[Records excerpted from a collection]
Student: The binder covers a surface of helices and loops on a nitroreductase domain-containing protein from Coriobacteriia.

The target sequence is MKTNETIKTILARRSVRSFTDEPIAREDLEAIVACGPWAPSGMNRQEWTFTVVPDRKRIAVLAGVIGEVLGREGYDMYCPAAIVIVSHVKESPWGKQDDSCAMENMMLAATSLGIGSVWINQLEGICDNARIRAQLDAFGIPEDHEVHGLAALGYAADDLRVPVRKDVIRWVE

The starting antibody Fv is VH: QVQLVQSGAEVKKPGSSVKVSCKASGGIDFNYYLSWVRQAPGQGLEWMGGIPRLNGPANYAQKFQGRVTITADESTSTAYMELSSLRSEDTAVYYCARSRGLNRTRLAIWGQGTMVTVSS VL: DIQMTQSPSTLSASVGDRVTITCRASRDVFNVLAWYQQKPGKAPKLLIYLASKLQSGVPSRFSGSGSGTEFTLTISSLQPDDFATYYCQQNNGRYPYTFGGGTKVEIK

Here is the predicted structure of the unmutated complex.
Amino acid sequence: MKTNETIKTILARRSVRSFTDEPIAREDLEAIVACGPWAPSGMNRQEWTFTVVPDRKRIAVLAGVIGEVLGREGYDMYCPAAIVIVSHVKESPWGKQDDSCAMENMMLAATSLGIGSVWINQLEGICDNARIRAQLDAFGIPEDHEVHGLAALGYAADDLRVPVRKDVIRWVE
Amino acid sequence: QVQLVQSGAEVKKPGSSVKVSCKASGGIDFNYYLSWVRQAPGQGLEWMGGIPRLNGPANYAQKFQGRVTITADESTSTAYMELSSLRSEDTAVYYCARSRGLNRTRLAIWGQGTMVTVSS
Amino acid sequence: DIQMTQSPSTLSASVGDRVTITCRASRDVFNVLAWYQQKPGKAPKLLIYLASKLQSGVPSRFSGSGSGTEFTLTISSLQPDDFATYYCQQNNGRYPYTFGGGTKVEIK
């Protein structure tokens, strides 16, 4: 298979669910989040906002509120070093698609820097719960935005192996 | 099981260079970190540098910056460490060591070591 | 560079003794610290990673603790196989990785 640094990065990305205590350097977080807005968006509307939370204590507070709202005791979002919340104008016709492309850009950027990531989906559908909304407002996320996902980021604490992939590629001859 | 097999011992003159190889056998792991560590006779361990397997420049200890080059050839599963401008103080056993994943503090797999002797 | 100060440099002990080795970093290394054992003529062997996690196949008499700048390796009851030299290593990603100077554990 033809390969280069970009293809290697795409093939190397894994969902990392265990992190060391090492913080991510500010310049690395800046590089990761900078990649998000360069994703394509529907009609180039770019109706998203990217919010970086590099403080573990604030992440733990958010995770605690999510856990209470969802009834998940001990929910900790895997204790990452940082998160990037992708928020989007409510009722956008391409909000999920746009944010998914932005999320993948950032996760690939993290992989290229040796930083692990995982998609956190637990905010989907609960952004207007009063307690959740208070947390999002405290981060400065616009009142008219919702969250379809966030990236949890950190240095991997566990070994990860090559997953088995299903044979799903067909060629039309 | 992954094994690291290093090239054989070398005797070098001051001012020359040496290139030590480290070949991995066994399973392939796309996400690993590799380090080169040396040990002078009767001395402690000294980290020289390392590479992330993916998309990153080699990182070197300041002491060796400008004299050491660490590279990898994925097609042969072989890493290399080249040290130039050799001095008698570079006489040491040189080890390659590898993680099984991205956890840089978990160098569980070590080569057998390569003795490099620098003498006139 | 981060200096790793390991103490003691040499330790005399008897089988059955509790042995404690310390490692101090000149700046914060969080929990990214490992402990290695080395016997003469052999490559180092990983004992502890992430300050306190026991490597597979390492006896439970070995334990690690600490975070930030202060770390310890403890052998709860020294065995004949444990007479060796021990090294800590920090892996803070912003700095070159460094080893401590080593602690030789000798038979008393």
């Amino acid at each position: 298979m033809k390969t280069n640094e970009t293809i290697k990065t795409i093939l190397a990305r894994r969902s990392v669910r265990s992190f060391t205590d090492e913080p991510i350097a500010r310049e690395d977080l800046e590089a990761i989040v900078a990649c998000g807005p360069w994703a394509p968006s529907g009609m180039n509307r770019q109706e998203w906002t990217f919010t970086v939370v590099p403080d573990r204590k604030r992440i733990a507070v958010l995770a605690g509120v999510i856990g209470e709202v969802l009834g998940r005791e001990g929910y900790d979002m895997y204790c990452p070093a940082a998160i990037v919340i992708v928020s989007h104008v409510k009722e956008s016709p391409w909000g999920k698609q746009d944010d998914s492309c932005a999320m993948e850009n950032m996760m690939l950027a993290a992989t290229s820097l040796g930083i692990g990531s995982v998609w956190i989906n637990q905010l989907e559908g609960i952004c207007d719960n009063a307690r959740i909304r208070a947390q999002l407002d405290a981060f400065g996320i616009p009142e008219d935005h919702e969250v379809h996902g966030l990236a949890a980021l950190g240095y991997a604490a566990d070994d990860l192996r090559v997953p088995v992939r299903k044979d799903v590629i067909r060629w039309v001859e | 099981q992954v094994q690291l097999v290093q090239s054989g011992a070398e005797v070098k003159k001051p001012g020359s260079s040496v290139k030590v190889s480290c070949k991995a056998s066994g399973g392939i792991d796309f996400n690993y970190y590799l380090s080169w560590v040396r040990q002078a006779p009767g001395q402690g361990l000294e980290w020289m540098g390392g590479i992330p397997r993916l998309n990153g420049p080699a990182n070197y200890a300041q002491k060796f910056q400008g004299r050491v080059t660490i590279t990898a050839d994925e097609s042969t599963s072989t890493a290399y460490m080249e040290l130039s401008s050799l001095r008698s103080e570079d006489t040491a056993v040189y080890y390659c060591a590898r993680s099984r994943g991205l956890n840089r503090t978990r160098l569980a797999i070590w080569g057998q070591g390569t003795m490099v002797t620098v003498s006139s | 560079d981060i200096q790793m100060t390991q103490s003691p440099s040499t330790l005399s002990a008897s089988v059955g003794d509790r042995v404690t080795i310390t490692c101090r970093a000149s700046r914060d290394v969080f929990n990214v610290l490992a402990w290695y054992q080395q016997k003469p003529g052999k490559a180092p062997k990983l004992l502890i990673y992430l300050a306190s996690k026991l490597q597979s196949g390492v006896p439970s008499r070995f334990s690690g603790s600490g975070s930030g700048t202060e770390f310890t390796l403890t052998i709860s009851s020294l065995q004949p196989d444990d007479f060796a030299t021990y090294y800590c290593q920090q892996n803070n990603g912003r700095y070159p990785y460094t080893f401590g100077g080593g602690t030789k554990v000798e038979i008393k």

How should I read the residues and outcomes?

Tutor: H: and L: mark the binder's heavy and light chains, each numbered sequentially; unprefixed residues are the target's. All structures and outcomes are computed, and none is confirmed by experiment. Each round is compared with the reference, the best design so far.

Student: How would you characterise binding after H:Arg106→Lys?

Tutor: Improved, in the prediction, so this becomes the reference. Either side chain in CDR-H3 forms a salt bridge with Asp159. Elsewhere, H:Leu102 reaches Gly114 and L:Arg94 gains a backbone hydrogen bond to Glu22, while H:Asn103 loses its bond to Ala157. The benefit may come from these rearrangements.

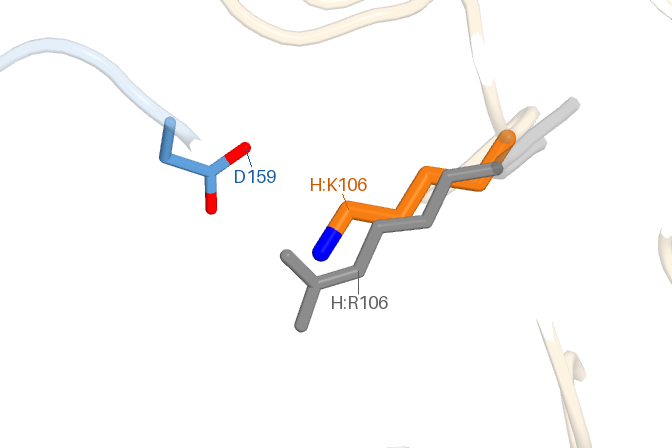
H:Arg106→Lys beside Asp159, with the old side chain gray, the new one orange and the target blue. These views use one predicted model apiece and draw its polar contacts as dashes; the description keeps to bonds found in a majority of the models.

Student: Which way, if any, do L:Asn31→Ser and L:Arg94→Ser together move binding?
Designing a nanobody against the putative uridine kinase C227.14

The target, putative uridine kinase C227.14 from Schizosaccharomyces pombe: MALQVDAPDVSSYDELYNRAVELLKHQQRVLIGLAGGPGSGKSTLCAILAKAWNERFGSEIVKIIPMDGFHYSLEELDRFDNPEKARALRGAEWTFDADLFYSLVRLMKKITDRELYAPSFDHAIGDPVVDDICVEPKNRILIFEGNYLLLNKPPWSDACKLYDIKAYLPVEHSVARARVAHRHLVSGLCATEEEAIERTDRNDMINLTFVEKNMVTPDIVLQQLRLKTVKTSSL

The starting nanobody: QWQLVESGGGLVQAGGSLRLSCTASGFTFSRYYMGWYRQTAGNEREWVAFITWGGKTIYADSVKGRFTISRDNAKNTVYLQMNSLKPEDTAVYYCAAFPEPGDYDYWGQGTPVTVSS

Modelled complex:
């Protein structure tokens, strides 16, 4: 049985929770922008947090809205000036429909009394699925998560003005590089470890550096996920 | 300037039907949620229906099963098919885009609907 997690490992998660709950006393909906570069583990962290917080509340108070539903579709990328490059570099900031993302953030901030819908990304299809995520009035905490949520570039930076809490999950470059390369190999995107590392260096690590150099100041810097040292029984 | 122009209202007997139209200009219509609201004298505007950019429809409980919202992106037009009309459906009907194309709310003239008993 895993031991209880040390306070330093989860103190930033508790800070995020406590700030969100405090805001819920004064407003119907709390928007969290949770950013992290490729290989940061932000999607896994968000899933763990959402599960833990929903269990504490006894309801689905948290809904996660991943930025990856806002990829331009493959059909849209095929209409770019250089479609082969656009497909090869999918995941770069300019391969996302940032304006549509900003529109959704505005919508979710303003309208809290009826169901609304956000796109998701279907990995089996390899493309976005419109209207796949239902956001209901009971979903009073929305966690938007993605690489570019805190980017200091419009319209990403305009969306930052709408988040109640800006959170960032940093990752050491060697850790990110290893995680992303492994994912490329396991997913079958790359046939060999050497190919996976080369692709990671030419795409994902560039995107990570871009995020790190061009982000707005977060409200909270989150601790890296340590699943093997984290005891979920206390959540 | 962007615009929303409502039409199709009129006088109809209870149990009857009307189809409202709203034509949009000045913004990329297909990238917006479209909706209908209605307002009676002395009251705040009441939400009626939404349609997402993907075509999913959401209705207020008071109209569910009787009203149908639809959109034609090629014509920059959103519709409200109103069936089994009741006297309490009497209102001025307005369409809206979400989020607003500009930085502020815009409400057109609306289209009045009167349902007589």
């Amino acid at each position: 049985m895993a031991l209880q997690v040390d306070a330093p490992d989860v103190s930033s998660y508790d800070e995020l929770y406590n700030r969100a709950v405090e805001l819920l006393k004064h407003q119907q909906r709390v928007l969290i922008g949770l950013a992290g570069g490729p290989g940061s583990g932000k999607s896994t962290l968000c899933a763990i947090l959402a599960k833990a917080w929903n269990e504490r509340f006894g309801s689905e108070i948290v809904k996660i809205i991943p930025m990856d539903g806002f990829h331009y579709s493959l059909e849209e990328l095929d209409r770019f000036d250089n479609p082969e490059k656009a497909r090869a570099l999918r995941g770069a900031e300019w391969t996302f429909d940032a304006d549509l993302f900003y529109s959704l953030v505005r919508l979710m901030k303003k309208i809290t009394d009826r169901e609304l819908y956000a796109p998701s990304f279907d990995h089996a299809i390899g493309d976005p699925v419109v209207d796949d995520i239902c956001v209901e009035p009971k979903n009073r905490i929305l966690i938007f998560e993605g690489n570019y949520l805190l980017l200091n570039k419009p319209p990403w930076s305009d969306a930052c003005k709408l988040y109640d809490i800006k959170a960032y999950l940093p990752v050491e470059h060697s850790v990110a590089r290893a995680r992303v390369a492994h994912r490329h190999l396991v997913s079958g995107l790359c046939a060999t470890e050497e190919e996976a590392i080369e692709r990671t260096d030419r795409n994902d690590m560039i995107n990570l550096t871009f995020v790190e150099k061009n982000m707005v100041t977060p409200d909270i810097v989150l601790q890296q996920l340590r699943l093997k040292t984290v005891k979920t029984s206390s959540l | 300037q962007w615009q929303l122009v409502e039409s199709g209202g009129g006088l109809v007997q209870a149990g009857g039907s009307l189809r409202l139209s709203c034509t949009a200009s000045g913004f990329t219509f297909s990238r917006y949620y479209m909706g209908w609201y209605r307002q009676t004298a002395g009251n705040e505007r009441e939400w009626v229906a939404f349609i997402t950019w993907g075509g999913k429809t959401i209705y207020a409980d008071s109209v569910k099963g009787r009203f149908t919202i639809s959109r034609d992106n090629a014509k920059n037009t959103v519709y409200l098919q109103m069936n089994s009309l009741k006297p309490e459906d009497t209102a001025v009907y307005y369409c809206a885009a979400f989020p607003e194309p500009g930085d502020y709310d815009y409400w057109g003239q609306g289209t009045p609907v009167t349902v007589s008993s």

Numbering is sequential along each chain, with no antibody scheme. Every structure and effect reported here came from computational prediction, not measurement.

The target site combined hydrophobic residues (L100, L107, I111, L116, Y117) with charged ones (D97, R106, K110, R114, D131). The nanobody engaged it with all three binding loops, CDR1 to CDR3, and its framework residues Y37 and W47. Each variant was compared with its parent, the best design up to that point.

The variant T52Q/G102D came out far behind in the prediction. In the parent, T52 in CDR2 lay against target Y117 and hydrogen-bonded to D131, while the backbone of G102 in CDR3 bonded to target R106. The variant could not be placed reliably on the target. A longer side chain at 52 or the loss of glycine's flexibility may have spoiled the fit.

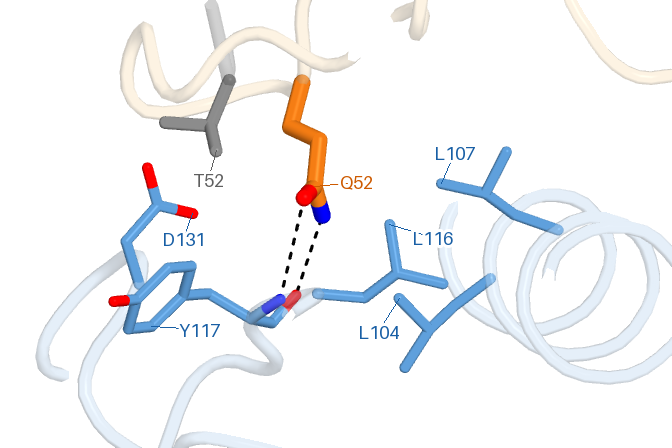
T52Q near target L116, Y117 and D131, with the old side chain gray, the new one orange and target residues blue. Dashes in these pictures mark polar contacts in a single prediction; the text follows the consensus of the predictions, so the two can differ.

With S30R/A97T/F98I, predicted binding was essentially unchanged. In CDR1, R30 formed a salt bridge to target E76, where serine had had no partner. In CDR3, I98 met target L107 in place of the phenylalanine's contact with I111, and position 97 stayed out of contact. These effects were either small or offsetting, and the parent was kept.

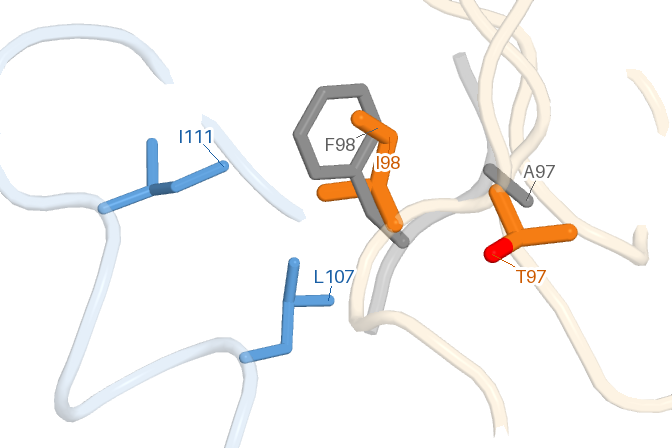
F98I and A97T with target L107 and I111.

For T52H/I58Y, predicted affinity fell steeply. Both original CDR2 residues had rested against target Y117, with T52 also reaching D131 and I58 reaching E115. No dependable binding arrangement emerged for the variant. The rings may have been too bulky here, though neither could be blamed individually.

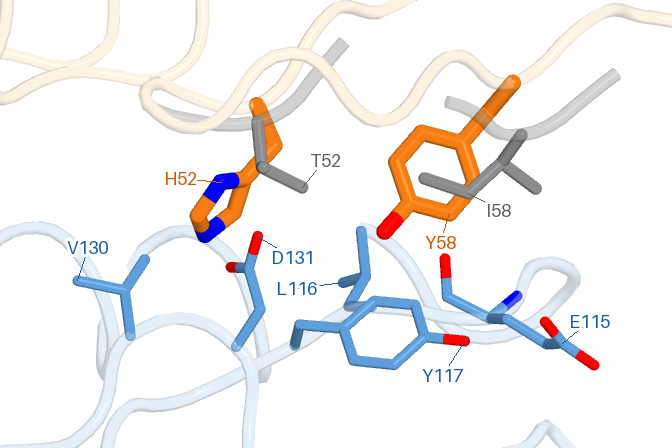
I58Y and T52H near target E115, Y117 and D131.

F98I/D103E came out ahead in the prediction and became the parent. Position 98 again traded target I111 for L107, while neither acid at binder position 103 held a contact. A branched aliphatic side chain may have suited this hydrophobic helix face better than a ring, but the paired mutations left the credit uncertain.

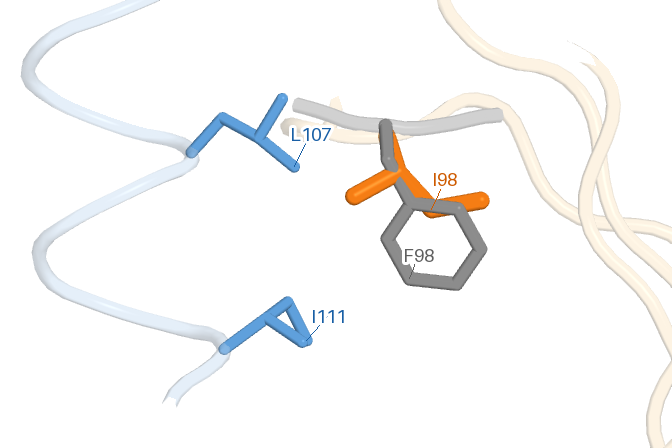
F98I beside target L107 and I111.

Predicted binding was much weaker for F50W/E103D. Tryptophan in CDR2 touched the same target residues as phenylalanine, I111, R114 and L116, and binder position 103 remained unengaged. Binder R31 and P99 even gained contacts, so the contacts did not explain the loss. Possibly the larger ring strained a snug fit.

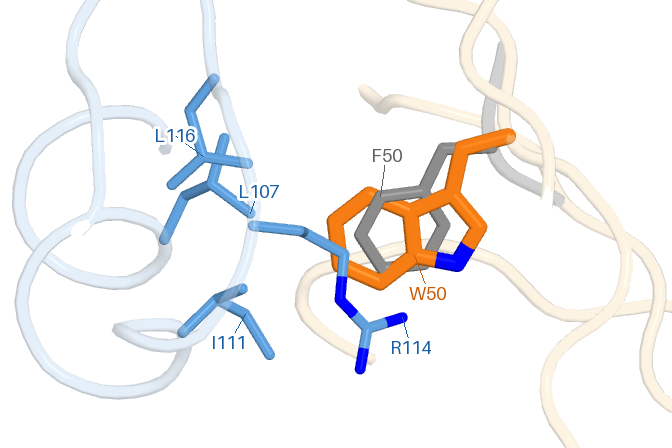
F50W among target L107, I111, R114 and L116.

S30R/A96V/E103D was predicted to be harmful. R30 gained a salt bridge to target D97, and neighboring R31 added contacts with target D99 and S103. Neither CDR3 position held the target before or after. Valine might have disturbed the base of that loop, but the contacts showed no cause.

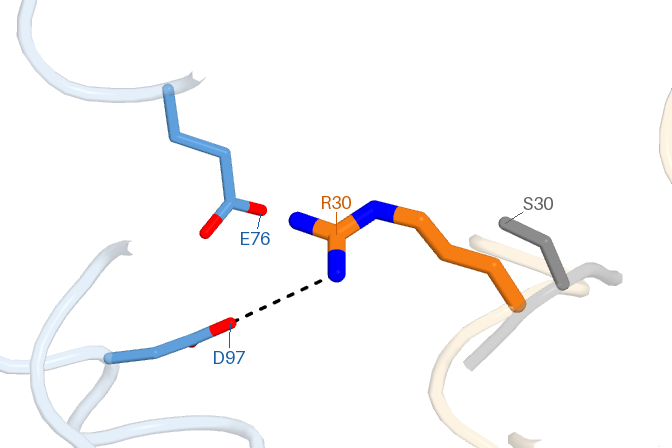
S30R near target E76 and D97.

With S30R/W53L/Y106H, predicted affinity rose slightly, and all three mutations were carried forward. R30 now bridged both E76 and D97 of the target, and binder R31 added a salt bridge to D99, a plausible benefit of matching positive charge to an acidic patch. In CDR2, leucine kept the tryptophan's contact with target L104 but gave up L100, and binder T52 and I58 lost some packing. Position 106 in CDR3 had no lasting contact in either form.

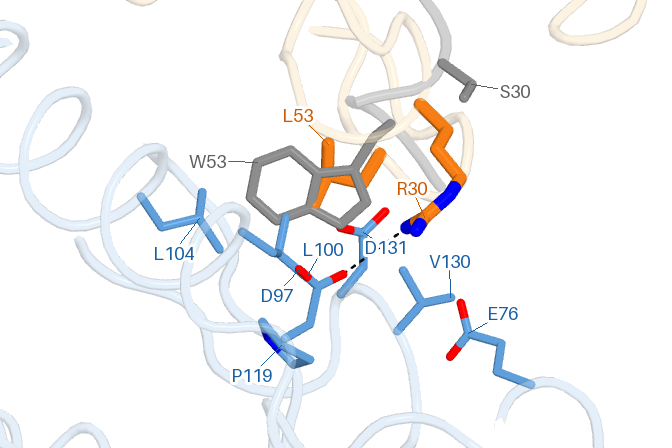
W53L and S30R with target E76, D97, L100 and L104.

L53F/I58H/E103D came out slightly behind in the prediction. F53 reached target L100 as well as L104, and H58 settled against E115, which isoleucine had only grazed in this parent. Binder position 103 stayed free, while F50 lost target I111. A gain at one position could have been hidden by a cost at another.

**INSTRUCTIONS TO FOLLOW:** Please transcribe exactly the part of the records that opens with the line containing "Predicted binding was much" and closes with the line containing "S30R near target E76 and D97.", both ends included, and leave out the pictures.

**SOLVED PROBLEM:**
Predicted binding was much weaker for F50W/E103D. Tryptophan in CDR2 touched the same target residues as phenylalanine, I111, R114 and L116, and binder position 103 remained unengaged. Binder R31 and P99 even gained contacts, so the contacts did not explain the loss. Possibly the larger ring strained a snug fit.

F50W among target L107, I111, R114 and L116.

S30R/A96V/E103D was predicted to be harmful. R30 gained a salt bridge to target D97, and neighboring R31 added contacts with target D99 and S103. Neither CDR3 position held the target before or after. Valine might have disturbed the base of that loop, but the contacts showed no cause.

S30R near target E76 and D97.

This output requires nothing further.